Zur Analyse mit Gelelektrophorese das Pellet in 15 Mikroliter Laemmli-Puffer wieder aufsetzen. Die Probe drei Minuten lang auf 95 Grad Celsius erhitzen. Wiederholen Sie den Heizschritt zwei weitere Male, wirbeln Sie sanft und drehen Sie die Probe zwischen den Wärmezyklen nach unten.
Zentrifugieren Sie die Probe 15 Sekunden lang bei 20.000 mal G und laden Sie den Überstand direkt auf das Gel. Um optimale Ergebnisse zu erzielen, begrenzen Sie die Menge der partikelbelasteten Partikel auf das Gel und führen Sie es mit 100 Volt aus, um zu verhindern, dass geladene Nanopartikel in das Gel gelangen. PEG-Fällung ermöglicht eine deutlich effizientere EV-Rückgewinnung als herkömmliche Ultrazentrifugation.
Bei Verwendung von 10 Milliliter Kultur führt dieser Ansatz zu einer etwa 500-fach höheren Ausbeute als ultrazentrifugation.
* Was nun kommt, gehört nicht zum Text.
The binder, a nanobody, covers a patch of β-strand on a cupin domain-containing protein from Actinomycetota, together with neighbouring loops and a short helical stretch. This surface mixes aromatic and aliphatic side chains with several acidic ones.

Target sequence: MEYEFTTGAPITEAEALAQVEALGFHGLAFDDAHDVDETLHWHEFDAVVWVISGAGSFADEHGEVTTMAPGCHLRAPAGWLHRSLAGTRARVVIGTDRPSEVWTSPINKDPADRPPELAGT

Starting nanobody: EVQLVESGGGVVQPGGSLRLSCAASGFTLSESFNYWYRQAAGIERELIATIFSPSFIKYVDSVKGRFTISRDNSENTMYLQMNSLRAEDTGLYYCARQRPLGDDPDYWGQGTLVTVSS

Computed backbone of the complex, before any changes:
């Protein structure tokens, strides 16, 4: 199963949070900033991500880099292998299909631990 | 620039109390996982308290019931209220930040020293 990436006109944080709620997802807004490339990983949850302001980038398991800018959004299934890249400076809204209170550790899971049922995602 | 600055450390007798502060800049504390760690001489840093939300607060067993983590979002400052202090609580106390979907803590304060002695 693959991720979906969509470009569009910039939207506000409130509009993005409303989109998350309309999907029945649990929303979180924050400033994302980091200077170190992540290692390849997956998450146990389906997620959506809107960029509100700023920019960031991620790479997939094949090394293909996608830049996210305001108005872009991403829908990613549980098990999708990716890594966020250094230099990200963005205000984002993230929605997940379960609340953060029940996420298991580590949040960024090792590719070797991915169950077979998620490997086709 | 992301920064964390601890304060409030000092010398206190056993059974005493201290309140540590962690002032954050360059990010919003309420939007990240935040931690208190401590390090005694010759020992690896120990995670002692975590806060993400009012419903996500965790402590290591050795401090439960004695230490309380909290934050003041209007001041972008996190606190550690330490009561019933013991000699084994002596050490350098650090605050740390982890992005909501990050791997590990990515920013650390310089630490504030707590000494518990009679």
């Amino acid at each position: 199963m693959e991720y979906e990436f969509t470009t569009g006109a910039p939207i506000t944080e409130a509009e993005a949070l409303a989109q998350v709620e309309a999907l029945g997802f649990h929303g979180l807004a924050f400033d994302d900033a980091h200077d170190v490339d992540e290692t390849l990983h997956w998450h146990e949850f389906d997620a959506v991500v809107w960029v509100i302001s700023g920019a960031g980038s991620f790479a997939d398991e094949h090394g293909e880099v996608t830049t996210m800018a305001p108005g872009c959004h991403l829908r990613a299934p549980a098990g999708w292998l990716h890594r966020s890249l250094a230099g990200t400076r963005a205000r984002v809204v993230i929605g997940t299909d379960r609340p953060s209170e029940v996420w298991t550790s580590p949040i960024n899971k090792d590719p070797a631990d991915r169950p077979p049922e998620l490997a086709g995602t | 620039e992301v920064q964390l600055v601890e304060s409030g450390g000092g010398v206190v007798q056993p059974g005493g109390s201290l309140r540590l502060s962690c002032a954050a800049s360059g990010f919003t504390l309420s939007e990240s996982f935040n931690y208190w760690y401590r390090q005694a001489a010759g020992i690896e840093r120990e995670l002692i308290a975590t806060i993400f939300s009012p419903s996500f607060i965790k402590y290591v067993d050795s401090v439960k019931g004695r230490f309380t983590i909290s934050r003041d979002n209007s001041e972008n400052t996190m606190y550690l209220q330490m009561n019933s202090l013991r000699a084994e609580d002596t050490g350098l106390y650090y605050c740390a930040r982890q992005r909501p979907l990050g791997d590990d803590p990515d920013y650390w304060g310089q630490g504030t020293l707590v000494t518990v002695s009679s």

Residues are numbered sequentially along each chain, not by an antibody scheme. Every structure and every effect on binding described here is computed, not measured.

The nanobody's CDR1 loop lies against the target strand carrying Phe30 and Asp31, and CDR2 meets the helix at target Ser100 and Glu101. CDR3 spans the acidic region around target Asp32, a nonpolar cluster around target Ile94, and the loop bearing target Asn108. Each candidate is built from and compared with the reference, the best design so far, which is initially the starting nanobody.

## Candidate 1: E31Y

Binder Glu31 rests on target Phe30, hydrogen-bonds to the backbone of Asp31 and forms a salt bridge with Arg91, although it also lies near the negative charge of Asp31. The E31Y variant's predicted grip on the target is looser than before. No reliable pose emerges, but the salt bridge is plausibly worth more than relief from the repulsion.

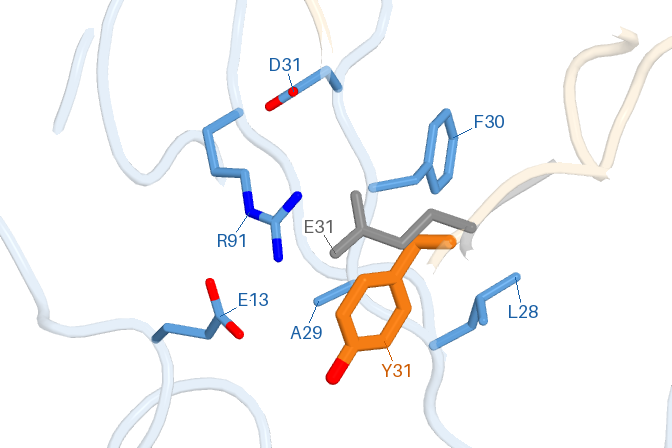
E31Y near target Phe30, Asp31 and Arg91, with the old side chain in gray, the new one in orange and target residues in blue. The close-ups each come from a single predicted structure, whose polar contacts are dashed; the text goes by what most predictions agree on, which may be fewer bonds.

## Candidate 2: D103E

Dieser Ansatz führt auch zu einer erhöhten Isolationseffizienz von Exosomen, was sich durch höhere Konzentrationen von Exosomen-Markerproteinen zeigt. Die Western PLA-Analyse zeigt, dass CD81 um das 3000-fache, CD63 um das Vierfache und CD9 um das 40-fache zugenommen hat.
Darüber hinaus ermöglicht dieses Protokoll nachgelagerte Studien von EV-vermittelten Mechanismen bei HIV1-Infektionen, indem EEv es von Verionen isoliert werden. Westliche PLA-Analysen zeigen, dass Eves in drei Gruppenpopulationen gefunden werden. Während das Virus in nur zwei von ihnen vorhanden ist.
Die Verletzung von EV 10,8 bis 12 ist frei von Viruskontamination. Das Wichtigste ist, dass die Nanopartikel entscheidend für eine optimale EV-Anreicherung sind. Ihre Ergänzung ist ein Muss.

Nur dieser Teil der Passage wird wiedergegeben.